Practical Ways to Heal
Recognize and Soothe Your Parts
Spend time identifying the parts of you that feel hurt or rejected. Ask them, “What do you need from me right now?”
Offer them kindness and reassurance, such as, “I’m here for you, and I’ll take care of you.” It's a gentle way of talking to yourself and self-soothing yourself
Practice Self-Compassion
Remind yourself that it’s okay to make mistakes and still be a loving parent.
Use affirmations like, “I am worthy of love and growth, even as I navigate this difficult time.”
Let Go of Control
Accept that the timeline for repair is not yours to determine. Focus instead on what you can control—your actions, responses, and emotional well-being.

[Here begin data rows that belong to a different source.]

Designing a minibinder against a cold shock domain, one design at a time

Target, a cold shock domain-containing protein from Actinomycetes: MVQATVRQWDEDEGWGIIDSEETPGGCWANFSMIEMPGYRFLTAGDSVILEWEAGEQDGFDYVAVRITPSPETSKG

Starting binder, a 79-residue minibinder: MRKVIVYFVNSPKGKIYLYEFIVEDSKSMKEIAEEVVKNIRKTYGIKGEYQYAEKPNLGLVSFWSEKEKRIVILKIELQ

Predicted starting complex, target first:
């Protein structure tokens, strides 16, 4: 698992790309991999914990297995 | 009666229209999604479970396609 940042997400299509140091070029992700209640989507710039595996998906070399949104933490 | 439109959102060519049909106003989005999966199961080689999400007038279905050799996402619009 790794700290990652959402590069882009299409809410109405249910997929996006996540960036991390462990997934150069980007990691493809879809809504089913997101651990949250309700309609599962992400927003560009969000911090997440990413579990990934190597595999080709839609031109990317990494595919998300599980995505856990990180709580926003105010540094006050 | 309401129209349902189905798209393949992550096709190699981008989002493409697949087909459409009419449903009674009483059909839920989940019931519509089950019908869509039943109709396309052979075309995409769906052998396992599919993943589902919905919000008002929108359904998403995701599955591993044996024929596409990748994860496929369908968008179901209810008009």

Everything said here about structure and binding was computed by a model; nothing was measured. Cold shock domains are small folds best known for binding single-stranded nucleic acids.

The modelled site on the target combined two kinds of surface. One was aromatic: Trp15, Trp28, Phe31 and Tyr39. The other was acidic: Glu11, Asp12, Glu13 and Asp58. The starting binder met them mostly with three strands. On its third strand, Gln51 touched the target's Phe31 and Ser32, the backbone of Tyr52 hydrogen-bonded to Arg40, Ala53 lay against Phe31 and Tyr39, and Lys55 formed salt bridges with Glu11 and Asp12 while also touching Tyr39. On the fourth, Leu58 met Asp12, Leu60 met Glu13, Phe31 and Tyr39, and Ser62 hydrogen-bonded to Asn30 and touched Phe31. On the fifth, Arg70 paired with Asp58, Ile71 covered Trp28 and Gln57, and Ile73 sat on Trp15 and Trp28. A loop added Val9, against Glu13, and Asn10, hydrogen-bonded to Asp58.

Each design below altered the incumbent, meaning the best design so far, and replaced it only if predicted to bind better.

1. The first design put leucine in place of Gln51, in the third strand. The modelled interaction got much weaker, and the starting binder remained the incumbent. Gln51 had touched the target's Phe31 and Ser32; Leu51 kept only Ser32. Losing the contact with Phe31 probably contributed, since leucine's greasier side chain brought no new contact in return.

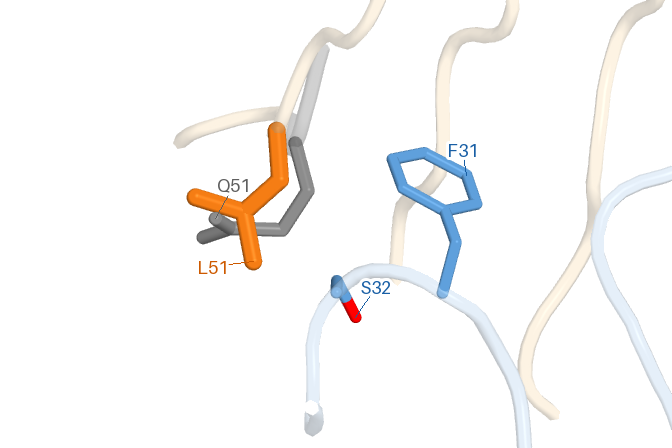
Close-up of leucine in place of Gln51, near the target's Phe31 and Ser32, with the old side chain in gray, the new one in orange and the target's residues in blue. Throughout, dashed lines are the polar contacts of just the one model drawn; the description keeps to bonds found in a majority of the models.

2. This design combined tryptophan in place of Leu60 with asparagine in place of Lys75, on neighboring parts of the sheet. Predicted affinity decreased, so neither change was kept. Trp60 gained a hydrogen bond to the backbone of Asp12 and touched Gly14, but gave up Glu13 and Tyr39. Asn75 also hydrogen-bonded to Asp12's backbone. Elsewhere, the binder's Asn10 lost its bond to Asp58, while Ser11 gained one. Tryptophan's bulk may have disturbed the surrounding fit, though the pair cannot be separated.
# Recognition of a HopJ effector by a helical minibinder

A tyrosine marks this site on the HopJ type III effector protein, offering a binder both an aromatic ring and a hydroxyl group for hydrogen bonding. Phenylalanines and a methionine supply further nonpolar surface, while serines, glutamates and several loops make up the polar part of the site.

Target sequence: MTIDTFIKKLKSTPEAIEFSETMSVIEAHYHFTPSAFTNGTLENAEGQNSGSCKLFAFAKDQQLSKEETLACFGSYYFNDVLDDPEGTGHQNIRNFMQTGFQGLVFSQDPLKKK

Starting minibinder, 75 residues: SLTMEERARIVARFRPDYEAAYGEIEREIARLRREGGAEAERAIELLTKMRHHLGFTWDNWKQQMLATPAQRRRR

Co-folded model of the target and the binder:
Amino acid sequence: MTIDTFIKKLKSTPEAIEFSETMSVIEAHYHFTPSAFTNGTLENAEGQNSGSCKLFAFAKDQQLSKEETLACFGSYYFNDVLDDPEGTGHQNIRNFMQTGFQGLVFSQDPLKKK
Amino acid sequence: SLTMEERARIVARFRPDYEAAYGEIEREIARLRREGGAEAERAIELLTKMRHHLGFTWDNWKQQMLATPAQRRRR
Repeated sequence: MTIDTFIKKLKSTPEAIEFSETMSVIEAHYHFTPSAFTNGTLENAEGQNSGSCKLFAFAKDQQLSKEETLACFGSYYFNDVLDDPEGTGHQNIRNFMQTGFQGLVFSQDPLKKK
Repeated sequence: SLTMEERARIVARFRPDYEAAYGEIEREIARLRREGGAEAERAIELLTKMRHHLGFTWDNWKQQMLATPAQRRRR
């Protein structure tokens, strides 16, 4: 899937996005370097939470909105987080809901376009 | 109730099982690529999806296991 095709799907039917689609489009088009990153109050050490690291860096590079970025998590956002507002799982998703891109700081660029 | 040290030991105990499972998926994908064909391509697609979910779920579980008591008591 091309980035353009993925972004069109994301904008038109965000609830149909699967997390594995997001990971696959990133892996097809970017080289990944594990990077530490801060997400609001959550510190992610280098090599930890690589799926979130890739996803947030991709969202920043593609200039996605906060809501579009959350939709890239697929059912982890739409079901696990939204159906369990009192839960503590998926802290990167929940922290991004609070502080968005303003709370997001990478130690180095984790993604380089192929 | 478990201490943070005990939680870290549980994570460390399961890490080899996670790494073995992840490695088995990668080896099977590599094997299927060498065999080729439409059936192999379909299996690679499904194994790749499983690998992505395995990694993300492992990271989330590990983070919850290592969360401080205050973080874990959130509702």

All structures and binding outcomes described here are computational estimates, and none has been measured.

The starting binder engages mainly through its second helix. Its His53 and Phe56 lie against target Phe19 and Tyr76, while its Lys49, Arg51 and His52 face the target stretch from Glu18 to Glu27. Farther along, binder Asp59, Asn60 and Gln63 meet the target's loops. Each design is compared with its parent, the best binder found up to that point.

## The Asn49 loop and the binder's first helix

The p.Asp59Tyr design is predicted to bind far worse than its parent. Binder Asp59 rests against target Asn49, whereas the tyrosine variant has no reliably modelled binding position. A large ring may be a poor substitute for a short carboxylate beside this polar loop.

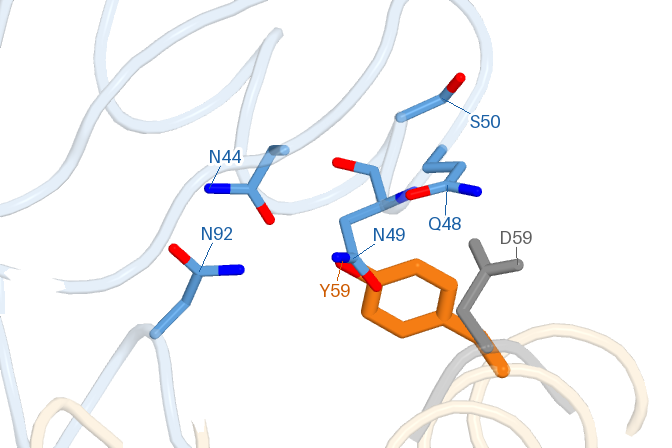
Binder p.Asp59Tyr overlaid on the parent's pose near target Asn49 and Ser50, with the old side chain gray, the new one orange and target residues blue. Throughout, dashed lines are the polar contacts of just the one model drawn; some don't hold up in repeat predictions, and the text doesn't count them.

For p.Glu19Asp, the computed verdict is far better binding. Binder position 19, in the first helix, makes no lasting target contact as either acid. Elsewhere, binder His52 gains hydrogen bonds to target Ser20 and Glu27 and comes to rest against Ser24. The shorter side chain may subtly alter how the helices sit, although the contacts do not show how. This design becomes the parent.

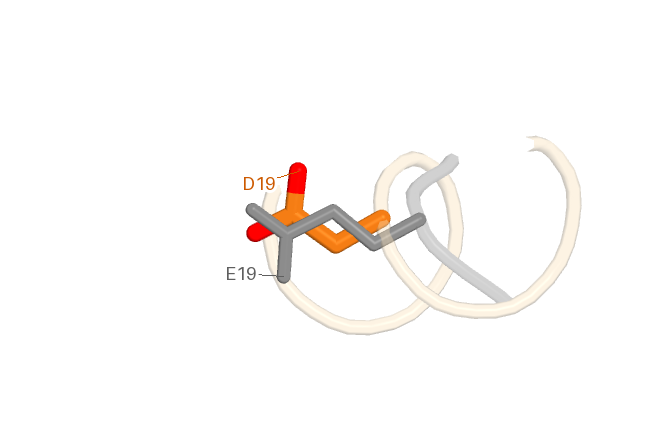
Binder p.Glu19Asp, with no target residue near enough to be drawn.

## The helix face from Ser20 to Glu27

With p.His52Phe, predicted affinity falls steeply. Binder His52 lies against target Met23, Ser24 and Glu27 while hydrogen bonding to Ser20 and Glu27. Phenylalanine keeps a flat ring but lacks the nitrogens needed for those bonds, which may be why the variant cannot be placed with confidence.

Use a mantra like, “I can’t control their readiness, but I can nurture my own healing.”
Create Space for Reflection
Journal or meditate on questions like:
What does the part of me that feels rejected need to feel supported?
What can I do to nurture other areas of my life during this time?
Seek Growth Opportunities
Engage in activities that bring you joy or help you grow. This might include hobbies, volunteering, or connecting with supportive communities.
Healing yourself doesn’t mean giving up on the relationship. It means building the resilience and compassion you need to be ready when your child is ready. By tending to your inner world, you’re not only supporting yourself but also laying the foundation for a healthier connection in the future.